[TASK DETAILS] Copy nothing from the entries below except the lines from the one containing "The target is a" through the one containing "Predicted complex (target, then", and copy those exactly.

[STUDY MATERIAL]

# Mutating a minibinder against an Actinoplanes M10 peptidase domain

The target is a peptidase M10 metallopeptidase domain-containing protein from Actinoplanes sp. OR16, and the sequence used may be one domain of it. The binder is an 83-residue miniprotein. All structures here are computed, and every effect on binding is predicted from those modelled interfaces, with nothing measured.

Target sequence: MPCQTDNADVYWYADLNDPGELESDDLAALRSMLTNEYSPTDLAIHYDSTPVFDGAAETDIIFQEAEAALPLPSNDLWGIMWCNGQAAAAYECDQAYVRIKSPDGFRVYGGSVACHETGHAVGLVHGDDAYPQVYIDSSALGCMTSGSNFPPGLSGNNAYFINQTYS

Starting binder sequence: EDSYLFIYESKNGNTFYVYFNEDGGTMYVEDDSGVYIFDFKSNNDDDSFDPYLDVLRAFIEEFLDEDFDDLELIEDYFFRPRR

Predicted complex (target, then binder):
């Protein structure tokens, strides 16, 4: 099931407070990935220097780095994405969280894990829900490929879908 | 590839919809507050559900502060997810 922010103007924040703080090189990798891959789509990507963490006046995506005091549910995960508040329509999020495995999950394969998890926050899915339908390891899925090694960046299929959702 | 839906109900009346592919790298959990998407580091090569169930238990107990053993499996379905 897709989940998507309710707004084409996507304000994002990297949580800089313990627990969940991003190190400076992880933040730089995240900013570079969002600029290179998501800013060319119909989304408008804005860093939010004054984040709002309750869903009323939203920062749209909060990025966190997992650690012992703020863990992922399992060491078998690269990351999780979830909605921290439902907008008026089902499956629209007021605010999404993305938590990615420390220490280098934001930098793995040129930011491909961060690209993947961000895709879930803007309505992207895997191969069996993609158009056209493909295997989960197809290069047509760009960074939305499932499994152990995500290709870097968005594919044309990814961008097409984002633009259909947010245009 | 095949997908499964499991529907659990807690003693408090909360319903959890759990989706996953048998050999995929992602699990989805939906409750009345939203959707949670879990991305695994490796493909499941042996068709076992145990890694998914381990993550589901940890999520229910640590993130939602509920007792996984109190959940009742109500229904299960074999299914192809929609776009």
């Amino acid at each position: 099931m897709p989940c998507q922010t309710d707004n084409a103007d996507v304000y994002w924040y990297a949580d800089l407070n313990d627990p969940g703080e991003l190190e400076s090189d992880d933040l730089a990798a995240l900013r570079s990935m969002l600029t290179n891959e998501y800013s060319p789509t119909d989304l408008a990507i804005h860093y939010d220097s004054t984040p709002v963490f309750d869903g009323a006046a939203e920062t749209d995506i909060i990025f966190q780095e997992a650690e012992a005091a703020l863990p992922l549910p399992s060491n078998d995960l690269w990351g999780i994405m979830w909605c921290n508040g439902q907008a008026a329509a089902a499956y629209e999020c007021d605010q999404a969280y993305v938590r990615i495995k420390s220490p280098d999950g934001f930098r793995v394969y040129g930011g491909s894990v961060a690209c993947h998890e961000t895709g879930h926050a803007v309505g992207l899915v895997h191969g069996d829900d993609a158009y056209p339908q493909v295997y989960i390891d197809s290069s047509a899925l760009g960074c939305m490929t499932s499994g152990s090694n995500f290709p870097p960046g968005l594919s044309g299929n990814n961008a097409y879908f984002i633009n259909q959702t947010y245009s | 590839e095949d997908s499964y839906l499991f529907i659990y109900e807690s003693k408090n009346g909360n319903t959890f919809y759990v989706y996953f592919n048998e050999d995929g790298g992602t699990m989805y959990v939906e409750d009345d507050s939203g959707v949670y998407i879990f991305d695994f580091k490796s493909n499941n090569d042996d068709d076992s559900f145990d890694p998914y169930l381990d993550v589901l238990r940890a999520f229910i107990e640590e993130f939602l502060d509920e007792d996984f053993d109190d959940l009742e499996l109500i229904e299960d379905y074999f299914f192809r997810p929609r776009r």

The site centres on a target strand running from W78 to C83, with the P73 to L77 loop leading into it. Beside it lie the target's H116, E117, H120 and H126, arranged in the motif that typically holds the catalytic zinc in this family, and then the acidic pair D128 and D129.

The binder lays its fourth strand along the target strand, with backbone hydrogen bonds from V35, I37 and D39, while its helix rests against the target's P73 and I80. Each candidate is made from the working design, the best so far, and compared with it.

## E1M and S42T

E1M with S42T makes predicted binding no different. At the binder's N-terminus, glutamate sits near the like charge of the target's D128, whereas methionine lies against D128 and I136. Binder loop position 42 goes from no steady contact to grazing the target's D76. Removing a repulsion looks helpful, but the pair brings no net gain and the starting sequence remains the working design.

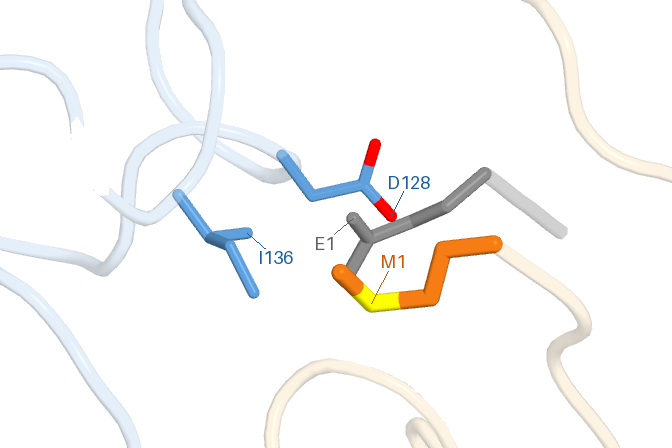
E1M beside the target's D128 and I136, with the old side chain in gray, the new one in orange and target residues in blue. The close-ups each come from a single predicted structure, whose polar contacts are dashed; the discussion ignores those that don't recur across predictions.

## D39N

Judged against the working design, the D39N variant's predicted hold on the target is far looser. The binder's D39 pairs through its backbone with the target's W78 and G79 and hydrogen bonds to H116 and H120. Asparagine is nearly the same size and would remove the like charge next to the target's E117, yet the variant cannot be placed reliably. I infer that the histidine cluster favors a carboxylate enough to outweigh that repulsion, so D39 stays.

[RESULT FOR THIS EXERCISE]
The target is a peptidase M10 metallopeptidase domain-containing protein from Actinoplanes sp. OR16, and the sequence used may be one domain of it. The binder is an 83-residue miniprotein. All structures here are computed, and every effect on binding is predicted from those modelled interfaces, with nothing measured.

Target sequence: MPCQTDNADVYWYADLNDPGELESDDLAALRSMLTNEYSPTDLAIHYDSTPVFDGAAETDIIFQEAEAALPLPSNDLWGIMWCNGQAAAAYECDQAYVRIKSPDGFRVYGGSVACHETGHAVGLVHGDDAYPQVYIDSSALGCMTSGSNFPPGLSGNNAYFINQTYS

Starting binder sequence: EDSYLFIYESKNGNTFYVYFNEDGGTMYVEDDSGVYIFDFKSNNDDDSFDPYLDVLRAFIEEFLDEDFDDLELIEDYFFRPRR

Predicted complex (target, then binder):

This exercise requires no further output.